# What you should do:
Return only these lines: the one that contains "Engineer: True or" and every line after it through the end of the listing, exactly, without pictures.

# Records to use:
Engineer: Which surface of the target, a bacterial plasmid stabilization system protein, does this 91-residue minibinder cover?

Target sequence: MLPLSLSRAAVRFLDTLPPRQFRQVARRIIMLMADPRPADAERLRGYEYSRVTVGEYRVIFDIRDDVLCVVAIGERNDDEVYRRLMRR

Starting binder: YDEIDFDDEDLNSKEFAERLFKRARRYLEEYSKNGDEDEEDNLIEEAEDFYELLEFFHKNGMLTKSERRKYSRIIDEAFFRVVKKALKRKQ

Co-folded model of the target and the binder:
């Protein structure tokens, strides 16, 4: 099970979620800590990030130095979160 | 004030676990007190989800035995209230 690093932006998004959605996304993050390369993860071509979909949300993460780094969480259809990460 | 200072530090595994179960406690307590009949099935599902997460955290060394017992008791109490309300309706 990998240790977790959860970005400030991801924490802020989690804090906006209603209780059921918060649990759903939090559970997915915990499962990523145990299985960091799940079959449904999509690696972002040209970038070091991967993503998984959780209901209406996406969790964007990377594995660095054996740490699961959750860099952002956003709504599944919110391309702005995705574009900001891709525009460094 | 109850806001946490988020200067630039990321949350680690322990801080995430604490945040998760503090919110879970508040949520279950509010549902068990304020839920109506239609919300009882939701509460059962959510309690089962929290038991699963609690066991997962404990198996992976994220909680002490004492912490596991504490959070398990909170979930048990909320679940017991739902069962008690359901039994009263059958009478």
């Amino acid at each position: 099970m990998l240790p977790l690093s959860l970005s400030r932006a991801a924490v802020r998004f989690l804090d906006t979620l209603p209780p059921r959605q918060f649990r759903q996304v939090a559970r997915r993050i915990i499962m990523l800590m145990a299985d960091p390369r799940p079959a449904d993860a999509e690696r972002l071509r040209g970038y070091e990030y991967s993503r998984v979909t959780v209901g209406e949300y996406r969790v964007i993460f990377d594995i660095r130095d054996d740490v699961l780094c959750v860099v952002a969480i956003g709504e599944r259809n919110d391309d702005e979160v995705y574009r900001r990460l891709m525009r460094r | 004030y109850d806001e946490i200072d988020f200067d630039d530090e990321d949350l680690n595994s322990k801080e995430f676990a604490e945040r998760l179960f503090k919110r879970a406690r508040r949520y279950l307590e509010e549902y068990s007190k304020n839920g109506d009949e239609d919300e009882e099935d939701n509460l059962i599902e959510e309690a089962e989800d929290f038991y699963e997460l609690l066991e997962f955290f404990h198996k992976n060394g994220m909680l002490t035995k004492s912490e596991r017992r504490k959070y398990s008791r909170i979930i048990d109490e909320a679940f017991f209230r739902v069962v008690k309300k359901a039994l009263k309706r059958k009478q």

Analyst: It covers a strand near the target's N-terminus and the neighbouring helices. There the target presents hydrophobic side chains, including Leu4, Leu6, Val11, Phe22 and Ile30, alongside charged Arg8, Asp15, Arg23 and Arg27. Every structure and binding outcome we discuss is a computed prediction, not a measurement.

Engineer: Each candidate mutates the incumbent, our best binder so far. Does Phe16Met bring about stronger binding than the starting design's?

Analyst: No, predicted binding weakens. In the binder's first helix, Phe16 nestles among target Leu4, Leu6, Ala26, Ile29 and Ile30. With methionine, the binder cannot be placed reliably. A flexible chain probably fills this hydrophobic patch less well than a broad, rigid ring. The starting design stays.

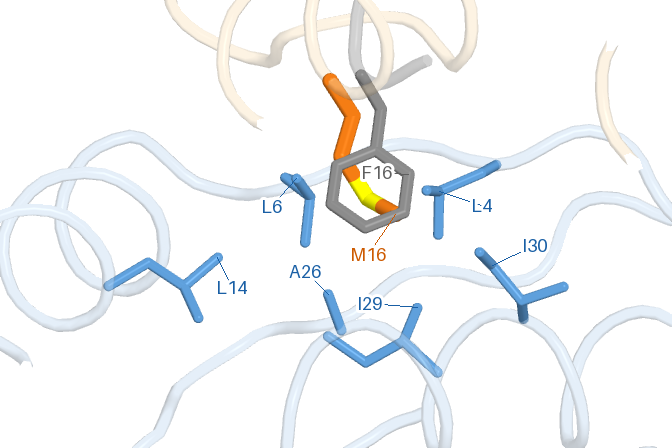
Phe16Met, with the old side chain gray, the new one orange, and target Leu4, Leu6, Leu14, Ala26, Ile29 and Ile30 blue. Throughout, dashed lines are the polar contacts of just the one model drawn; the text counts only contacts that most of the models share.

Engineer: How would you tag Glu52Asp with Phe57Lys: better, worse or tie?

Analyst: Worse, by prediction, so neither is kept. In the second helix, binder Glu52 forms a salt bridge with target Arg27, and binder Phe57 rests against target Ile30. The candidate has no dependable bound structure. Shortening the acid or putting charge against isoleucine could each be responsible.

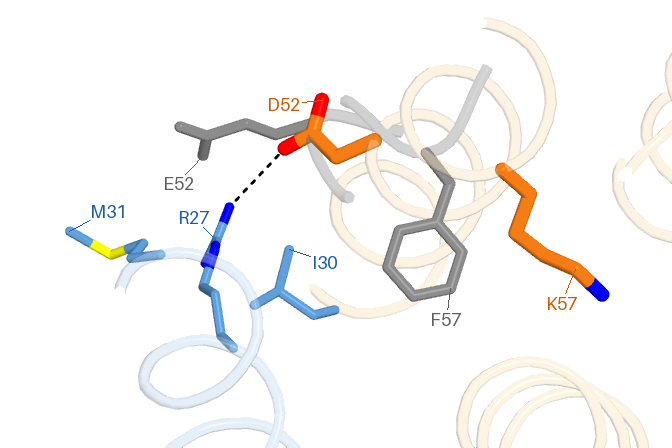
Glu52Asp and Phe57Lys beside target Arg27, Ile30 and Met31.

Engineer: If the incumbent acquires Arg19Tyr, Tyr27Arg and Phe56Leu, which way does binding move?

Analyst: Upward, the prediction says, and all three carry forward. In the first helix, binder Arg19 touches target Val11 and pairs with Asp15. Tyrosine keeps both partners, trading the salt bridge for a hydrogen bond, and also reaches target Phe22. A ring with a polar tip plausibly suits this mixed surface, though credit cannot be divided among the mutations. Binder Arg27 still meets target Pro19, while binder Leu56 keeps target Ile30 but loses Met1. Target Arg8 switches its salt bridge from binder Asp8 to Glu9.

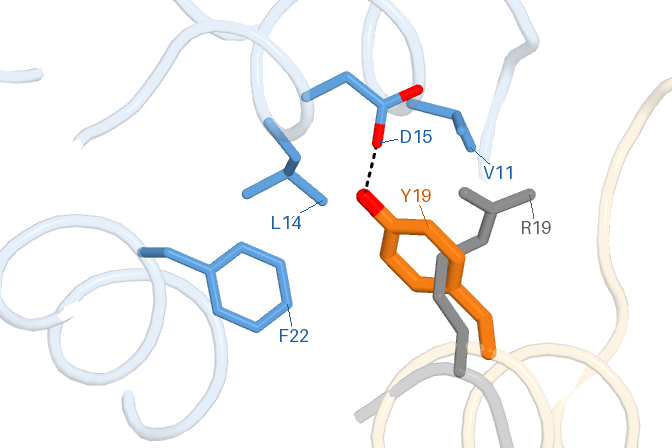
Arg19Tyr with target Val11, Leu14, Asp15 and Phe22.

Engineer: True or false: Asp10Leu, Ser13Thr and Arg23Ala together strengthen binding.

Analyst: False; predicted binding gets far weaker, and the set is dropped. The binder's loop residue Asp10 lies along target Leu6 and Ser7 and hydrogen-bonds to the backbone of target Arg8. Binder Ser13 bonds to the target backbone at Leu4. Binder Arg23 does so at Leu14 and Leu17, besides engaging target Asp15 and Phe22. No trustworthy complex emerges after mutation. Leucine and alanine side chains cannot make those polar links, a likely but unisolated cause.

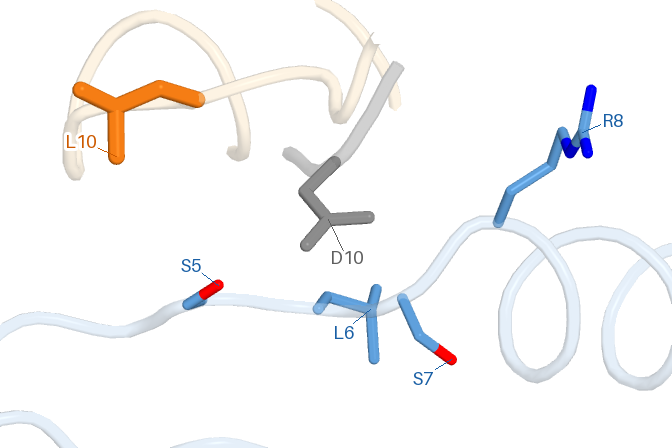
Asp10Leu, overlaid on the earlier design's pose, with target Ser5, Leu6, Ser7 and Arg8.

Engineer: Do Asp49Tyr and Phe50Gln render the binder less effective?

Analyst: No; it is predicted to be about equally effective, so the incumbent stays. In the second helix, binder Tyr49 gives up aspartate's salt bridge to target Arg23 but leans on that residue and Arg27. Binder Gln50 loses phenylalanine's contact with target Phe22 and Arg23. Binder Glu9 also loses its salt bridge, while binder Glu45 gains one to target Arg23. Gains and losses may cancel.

# Solution for this task:
Engineer: True or false: Asp10Leu, Ser13Thr and Arg23Ala together strengthen binding.

Analyst: False; predicted binding gets far weaker, and the set is dropped. The binder's loop residue Asp10 lies along target Leu6 and Ser7 and hydrogen-bonds to the backbone of target Arg8. Binder Ser13 bonds to the target backbone at Leu4. Binder Arg23 does so at Leu14 and Leu17, besides engaging target Asp15 and Phe22. No trustworthy complex emerges after mutation. Leucine and alanine side chains cannot make those polar links, a likely but unisolated cause.

Asp10Leu, overlaid on the earlier design's pose, with target Ser5, Leu6, Ser7 and Arg8.

Engineer: Do Asp49Tyr and Phe50Gln render the binder less effective?

Analyst: No; it is predicted to be about equally effective, so the incumbent stays. In the second helix, binder Tyr49 gives up aspartate's salt bridge to target Arg23 but leans on that residue and Arg27. Binder Gln50 loses phenylalanine's contact with target Phe22 and Arg23. Binder Glu9 also loses its salt bridge, while binder Glu45 gains one to target Arg23. Gains and losses may cancel.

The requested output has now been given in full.